The high-definition DVD format war has turned into a format death watch.
Toshiba is expected to pull the plug on its HD DVD format in the coming weeks, after a rash of retail defections that followed Warner Home Video's stunning announcement in early January that it would support only Sony's rival Blu-ray Disc format after May.
Officially, no decision has been made, insists Jodi Sally, vp of marketing for Toshiba America Consumer Products. Based on its technological advancements, we continue to believe HD DVD is the best format for consumers, given the value and consistent quality inherent in our player offerings, she said.
But she hinted that something's in the air.
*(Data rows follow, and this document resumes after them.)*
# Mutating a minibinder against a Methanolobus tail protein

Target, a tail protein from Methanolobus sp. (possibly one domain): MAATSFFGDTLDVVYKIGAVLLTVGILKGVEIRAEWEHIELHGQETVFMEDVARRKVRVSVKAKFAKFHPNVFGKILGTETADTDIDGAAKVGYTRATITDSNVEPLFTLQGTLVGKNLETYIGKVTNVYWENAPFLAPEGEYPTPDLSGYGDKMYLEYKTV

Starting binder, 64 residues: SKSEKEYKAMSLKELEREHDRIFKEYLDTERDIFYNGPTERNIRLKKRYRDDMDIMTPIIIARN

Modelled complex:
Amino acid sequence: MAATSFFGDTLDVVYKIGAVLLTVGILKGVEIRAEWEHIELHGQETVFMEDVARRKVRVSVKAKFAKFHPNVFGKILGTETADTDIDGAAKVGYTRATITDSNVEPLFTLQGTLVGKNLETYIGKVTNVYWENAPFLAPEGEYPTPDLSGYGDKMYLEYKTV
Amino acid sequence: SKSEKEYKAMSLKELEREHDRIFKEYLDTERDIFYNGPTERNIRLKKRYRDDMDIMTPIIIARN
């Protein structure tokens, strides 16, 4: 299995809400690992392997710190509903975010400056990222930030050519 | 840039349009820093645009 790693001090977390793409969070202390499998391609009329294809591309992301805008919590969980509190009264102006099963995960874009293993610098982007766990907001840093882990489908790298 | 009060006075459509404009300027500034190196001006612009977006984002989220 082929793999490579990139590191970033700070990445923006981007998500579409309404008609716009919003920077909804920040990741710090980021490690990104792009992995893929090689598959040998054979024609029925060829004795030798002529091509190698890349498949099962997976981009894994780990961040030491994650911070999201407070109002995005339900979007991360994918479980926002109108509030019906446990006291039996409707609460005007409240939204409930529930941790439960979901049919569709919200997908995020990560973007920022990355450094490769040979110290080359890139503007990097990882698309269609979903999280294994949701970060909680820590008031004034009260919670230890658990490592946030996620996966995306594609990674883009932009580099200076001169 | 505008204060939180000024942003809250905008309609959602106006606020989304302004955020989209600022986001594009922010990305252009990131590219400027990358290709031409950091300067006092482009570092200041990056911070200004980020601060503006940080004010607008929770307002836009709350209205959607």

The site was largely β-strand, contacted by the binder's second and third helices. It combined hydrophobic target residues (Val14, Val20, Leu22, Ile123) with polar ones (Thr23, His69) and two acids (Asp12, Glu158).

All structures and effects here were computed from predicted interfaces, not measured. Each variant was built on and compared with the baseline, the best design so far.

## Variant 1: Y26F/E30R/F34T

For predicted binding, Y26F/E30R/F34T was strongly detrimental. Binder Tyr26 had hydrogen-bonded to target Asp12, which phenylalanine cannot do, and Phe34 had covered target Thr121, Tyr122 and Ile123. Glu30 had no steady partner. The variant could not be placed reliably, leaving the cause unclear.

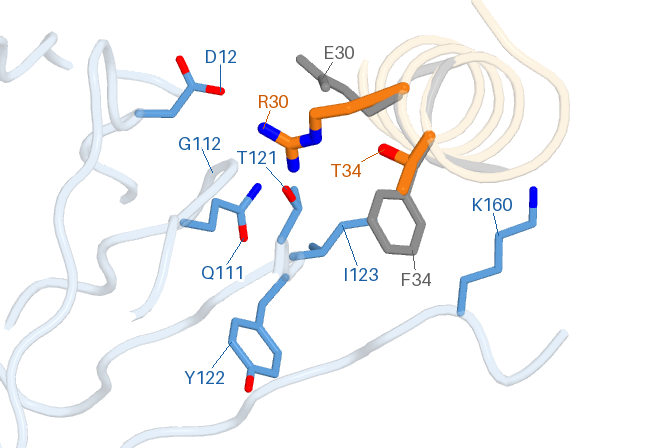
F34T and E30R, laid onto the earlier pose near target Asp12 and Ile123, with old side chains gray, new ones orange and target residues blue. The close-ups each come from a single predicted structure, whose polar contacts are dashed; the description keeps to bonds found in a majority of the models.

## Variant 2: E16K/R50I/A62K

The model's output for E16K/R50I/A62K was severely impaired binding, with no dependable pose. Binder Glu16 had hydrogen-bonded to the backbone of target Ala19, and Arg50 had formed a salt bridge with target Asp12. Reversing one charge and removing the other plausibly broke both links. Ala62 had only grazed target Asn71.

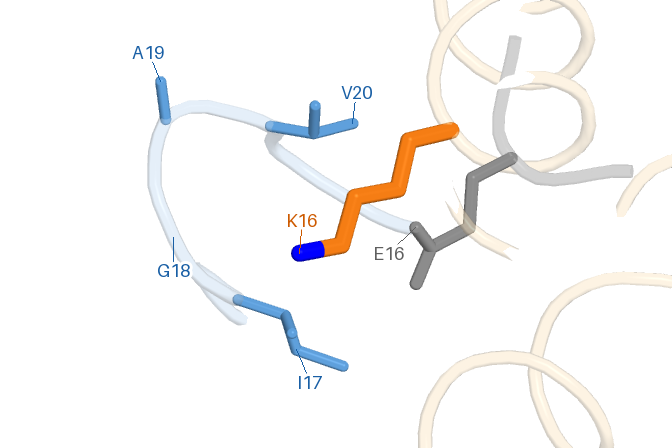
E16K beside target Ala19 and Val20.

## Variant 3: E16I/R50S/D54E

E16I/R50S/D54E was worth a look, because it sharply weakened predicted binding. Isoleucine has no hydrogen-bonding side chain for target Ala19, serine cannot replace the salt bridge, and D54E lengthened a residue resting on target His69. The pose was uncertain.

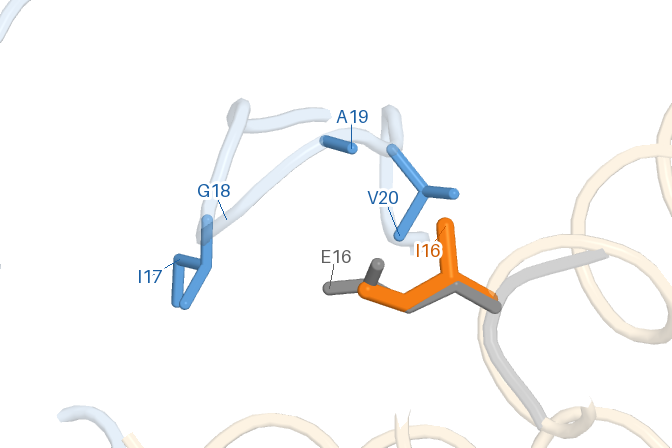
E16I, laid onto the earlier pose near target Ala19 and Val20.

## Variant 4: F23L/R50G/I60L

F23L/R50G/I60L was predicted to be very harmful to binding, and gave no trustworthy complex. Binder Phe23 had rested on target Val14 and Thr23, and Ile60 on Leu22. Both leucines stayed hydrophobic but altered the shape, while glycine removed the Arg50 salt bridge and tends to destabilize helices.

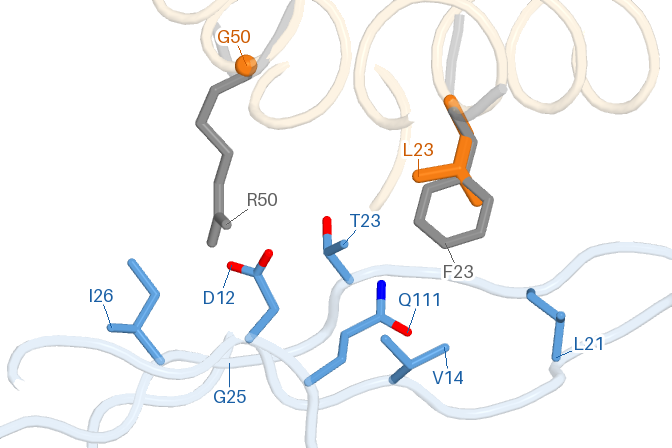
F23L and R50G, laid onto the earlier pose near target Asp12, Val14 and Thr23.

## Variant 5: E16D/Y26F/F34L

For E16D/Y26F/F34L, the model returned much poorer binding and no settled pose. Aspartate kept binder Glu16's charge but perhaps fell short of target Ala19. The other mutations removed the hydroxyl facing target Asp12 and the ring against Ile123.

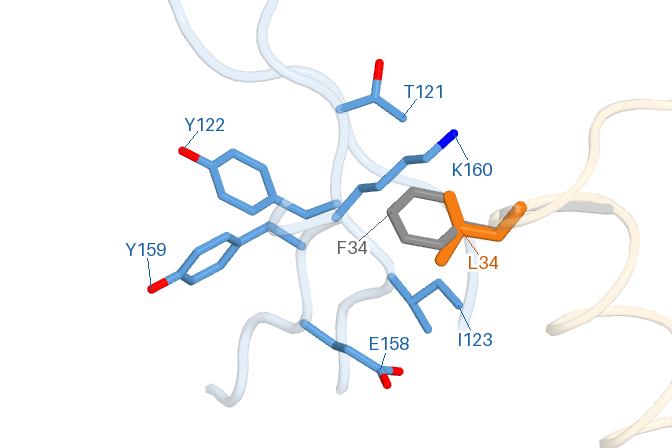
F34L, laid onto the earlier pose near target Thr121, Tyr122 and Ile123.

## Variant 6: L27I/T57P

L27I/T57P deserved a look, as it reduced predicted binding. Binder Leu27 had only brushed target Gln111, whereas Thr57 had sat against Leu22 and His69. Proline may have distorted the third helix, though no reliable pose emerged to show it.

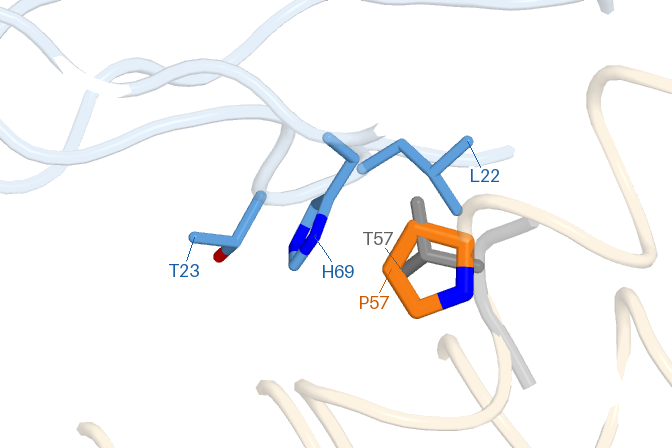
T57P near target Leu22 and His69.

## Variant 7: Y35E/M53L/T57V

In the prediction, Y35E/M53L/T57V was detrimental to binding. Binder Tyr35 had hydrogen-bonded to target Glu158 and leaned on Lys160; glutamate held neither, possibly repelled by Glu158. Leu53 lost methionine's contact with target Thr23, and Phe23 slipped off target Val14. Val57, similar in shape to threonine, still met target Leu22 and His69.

Given the market developments in the past month, she said, Toshiba will continue to study the market impact and the value proposition for consumers, particularly in light of our recent price reductions on all HD DVD players.
Immediately after the Warner announcement, the HD DVD North American Promotional Group canceled its Consumer Electronics Show presentation. The following week data collected by the NPD Group gave Blu-ray 93% of all hardware sales for that week.
Toshiba subsequently fired back by cutting its HD DVD player prices by as much as half, effective January 15. But a hoped-for consumer sales surge never materialized; retail point-of-sale data collected by The NPD Group for the week ending January 26 still showed Blu-ray Disc players ahead by a wide margin, 65% to 28%.
Software sales have declined as well. The latest Nielsen VideoScan First Alert sales data show the top-selling Blu-ray Disc title for the week, Sony's Across the Universe, sold more than three times as many copies the week ending February 10 as the top HD DVD seller, Universal's Elizabeth: The Golden Age. Blu-ray Disc titles also accounted for 81% of all high-def disc sales for the week, with HD DVD at just 19%.
Toshiba had been pitching its discounted HD DVD players toward the standard DVD crowd as well as high-def enthusiasts, noting in its ad message that the new players would make DVDs look a lot better as well. And as a last-ditch effort the company ran an ad during the Super Bowl -- a 30-second spot that reportedly cost $2.7 million.